*** Opening Supplied information ***

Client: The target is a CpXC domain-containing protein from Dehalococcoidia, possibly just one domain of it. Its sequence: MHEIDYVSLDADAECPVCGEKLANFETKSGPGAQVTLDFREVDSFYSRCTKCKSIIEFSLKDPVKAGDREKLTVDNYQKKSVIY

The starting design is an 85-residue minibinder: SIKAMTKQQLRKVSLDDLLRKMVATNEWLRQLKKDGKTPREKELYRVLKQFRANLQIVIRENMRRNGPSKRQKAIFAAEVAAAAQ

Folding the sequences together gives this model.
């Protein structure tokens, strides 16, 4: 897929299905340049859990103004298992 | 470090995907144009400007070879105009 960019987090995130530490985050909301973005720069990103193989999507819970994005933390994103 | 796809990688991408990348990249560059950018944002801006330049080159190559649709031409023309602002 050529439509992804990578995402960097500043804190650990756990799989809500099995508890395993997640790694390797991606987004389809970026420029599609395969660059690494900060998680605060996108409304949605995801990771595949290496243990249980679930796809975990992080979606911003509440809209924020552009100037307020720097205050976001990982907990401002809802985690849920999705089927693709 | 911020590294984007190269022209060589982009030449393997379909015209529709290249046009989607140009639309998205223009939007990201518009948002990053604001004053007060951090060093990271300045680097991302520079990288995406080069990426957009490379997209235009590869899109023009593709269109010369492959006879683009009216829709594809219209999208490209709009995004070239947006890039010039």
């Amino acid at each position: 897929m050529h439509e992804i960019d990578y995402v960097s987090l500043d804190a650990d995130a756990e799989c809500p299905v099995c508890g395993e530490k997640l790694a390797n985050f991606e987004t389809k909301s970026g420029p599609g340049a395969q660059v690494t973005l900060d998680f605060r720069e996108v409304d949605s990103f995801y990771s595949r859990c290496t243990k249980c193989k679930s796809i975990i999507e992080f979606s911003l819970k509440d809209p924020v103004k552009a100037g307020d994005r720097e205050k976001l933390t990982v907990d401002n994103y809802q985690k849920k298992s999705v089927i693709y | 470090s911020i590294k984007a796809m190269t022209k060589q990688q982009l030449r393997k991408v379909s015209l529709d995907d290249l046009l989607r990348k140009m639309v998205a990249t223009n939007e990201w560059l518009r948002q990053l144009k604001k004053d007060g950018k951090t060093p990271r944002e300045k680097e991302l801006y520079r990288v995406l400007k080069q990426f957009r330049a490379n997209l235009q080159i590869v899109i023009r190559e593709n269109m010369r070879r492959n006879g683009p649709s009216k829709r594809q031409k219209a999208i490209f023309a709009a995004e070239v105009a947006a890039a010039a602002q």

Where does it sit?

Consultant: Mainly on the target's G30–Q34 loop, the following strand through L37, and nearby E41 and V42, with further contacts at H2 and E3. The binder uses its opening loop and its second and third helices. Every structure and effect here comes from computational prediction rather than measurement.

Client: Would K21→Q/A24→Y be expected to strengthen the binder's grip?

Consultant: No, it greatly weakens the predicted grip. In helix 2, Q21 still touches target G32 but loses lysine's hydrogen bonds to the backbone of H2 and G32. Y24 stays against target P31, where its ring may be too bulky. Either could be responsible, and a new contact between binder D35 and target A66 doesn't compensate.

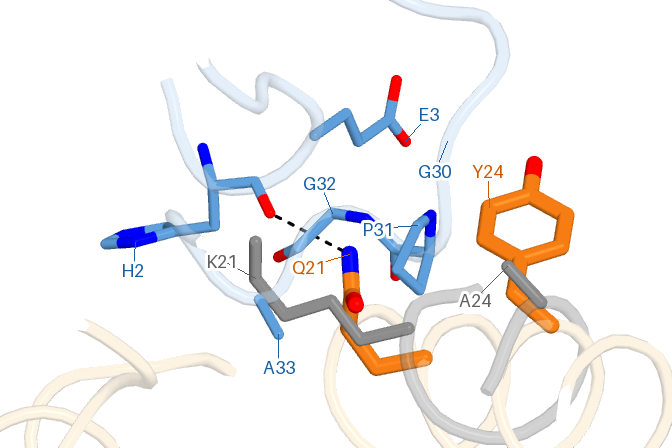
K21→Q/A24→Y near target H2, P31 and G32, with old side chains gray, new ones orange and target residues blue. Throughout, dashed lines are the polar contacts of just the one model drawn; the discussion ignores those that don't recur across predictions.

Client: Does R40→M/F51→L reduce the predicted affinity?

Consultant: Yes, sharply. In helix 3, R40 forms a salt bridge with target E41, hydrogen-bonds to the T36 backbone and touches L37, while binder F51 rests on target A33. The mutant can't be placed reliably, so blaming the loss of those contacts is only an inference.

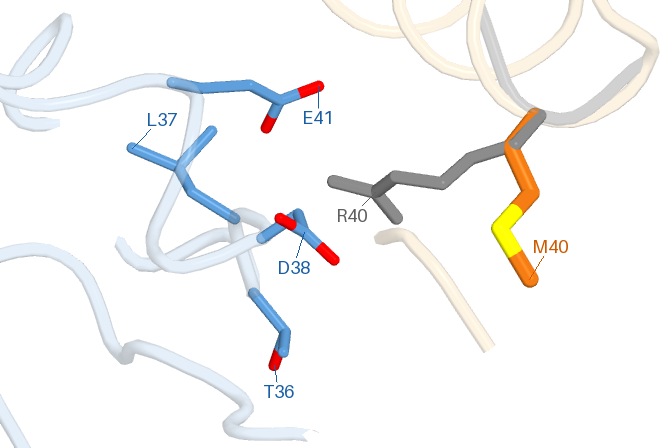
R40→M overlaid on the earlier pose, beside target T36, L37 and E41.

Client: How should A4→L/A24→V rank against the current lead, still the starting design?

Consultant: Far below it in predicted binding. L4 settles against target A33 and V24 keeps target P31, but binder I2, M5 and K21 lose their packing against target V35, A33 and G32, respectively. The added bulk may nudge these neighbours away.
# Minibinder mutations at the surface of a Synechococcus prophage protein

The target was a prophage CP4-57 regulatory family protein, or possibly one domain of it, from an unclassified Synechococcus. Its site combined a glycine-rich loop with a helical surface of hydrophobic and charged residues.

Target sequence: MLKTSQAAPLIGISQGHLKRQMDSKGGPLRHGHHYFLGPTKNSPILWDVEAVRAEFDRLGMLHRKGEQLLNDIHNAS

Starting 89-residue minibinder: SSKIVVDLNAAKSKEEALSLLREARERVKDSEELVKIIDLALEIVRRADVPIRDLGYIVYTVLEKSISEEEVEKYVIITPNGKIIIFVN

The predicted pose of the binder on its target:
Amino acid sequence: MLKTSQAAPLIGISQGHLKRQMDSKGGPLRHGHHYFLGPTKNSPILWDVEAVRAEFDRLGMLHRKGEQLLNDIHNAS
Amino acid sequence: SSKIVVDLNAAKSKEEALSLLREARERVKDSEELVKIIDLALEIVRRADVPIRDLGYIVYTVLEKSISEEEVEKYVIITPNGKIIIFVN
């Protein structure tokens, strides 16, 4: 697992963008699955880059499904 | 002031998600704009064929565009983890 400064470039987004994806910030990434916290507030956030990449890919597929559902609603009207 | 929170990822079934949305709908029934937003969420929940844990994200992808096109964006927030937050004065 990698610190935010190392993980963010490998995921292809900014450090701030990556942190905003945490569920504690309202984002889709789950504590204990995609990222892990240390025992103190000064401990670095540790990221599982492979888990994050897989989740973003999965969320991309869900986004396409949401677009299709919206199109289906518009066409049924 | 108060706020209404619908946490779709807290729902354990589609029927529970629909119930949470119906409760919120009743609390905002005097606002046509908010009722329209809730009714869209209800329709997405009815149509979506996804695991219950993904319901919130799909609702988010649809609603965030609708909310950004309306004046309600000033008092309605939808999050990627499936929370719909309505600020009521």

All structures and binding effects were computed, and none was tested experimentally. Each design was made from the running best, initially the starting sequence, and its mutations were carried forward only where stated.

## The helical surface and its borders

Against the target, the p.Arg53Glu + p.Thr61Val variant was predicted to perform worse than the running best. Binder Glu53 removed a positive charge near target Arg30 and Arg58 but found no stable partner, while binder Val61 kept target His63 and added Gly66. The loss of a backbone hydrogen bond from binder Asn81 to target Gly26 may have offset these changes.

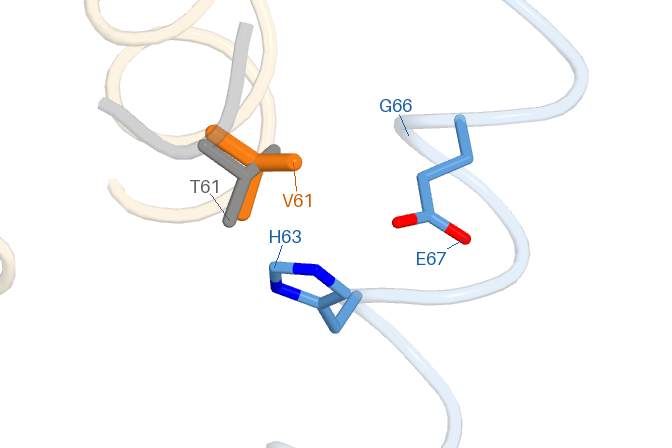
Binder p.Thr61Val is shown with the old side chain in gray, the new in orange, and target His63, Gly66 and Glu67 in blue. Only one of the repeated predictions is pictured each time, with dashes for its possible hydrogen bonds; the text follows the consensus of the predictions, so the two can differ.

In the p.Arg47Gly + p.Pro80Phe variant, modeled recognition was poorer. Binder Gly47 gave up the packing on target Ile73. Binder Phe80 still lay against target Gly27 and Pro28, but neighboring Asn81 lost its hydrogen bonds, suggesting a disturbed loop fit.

*** Closing Supplied information ***
*** Opening Supplied information ***

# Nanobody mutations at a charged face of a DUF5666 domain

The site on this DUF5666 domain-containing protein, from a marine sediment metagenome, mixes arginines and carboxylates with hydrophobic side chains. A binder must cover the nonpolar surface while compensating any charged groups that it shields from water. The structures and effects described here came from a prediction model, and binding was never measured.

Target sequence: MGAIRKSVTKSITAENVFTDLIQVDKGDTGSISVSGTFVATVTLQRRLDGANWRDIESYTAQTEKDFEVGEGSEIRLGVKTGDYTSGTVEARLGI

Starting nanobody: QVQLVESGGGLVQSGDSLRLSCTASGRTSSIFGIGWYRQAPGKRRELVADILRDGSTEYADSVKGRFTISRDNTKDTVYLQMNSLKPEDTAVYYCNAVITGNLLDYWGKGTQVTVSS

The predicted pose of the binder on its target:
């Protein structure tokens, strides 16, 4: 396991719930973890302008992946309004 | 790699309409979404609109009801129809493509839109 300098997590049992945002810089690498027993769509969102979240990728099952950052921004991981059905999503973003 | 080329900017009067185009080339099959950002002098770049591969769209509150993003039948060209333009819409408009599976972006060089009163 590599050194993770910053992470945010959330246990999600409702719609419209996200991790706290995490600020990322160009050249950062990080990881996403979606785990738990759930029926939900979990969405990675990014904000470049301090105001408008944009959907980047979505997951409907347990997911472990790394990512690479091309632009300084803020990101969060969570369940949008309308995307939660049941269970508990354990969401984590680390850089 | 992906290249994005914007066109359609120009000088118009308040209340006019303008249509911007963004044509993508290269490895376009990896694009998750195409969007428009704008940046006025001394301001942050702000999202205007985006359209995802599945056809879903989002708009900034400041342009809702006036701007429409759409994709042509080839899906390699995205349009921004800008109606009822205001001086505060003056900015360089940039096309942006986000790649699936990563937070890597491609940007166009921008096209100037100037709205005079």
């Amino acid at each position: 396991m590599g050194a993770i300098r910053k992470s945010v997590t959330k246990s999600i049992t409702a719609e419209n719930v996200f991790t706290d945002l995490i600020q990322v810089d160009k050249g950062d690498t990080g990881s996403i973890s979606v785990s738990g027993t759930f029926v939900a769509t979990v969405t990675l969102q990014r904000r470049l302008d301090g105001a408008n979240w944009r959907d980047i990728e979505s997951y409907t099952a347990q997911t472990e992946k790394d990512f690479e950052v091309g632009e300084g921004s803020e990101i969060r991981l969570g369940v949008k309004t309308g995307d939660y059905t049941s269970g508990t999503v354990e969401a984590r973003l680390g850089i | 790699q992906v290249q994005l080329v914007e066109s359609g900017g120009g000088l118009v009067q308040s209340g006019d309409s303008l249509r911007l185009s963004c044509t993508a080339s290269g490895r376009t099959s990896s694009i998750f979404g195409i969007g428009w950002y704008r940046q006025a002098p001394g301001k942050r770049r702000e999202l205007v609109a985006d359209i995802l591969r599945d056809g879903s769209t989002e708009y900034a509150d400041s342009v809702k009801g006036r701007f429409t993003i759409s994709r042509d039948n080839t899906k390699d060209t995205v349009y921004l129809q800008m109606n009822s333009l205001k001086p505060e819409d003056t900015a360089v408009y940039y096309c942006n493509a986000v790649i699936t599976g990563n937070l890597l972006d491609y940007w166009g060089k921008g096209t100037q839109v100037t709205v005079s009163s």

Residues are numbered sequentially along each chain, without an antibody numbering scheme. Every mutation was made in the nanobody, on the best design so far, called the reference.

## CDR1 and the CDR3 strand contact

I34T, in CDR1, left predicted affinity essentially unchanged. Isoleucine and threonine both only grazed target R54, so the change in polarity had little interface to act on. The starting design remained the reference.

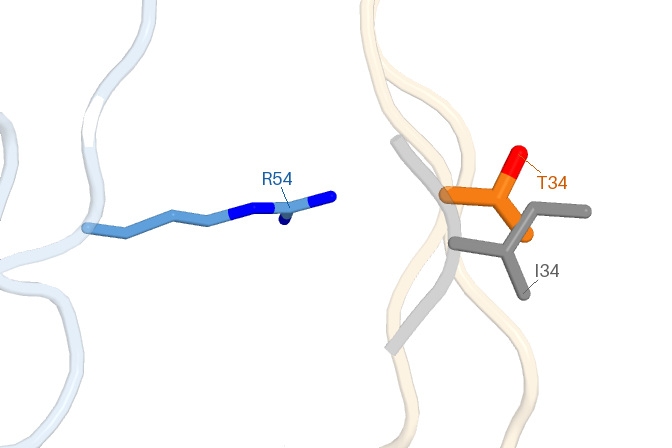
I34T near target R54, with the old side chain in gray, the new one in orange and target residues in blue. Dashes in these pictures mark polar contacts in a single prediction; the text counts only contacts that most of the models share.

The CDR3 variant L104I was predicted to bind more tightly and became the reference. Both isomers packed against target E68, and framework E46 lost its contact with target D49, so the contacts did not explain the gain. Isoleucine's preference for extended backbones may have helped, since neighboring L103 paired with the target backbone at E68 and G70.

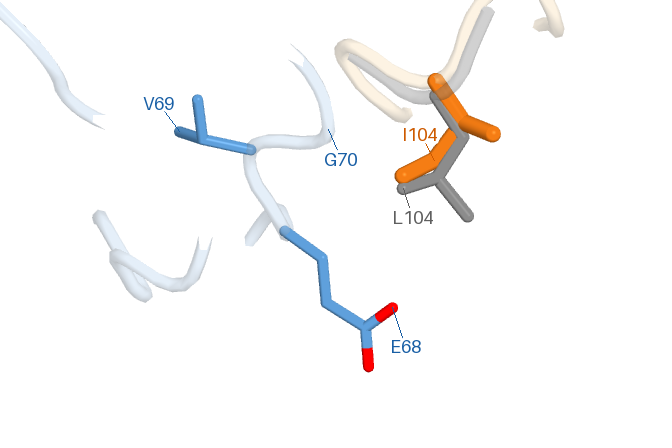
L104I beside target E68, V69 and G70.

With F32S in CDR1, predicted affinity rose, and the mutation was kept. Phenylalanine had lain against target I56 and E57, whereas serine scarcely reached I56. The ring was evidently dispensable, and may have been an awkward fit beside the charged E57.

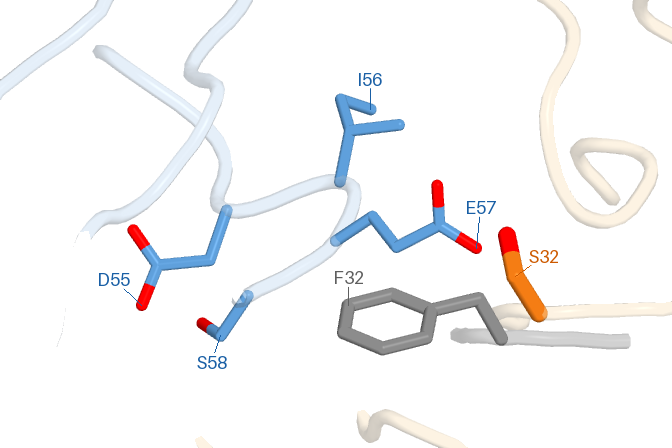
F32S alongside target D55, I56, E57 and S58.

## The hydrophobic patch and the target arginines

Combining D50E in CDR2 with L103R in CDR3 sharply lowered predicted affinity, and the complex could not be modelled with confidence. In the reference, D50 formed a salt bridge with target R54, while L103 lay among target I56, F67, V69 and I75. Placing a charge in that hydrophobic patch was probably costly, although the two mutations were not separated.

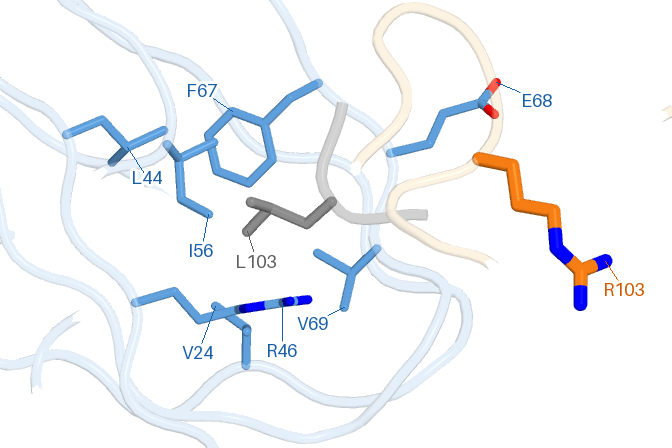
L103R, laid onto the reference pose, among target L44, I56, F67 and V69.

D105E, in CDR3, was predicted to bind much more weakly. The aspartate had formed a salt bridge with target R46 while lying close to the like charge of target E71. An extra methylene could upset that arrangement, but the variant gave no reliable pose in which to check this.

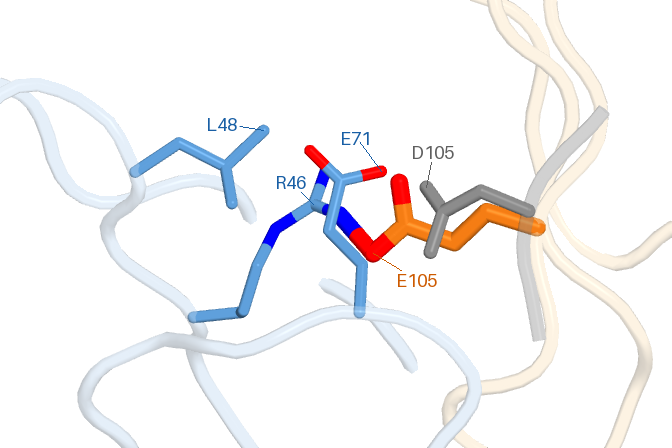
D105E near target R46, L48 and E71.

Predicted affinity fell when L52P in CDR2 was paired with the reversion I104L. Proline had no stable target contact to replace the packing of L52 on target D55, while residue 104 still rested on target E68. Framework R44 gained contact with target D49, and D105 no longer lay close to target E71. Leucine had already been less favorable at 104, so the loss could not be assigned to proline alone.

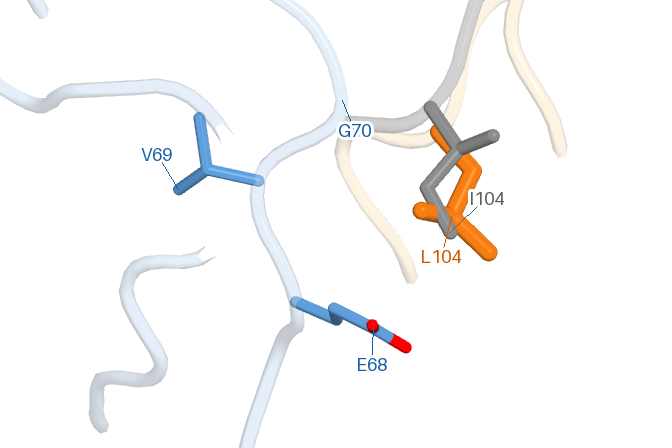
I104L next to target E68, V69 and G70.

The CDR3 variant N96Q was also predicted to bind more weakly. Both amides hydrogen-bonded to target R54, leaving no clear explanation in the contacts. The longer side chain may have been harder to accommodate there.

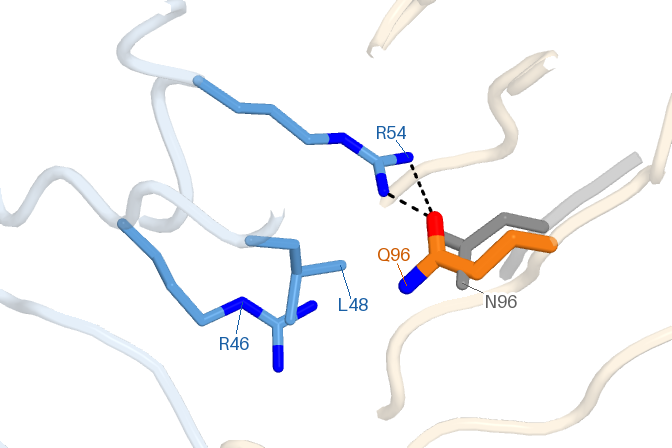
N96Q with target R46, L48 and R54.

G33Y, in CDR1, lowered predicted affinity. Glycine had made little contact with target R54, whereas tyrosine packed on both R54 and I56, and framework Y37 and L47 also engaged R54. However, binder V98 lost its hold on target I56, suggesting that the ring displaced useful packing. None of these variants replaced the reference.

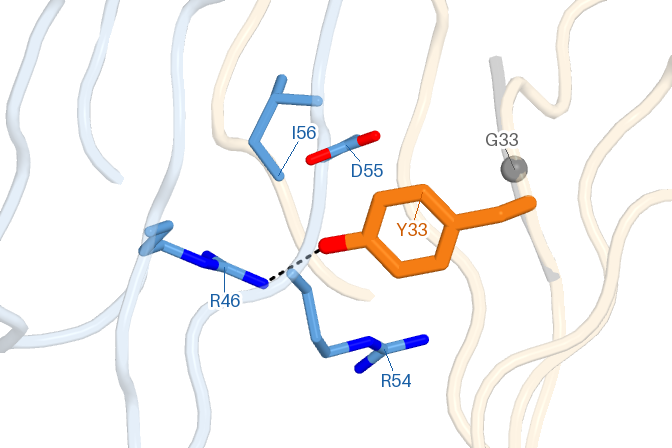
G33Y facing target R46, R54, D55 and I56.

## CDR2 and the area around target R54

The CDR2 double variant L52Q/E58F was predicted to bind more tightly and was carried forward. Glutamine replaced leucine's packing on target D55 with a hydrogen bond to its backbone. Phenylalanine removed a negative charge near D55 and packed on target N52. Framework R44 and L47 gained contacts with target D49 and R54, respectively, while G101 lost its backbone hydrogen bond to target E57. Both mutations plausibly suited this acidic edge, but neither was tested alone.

*** Closing Supplied information ***

Among the records above, repeat exactly the line with "Client: The target", the line with "The starting design is", and every line in between, and only those.

Client: The target is a CpXC domain-containing protein from Dehalococcoidia, possibly just one domain of it. Its sequence: MHEIDYVSLDADAECPVCGEKLANFETKSGPGAQVTLDFREVDSFYSRCTKCKSIIEFSLKDPVKAGDREKLTVDNYQKKSVIY

The starting design is an 85-residue minibinder: SIKAMTKQQLRKVSLDDLLRKMVATNEWLRQLKKDGKTPREKELYRVLKQFRANLQIVIRENMRRNGPSKRQKAIFAAEVAAAAQ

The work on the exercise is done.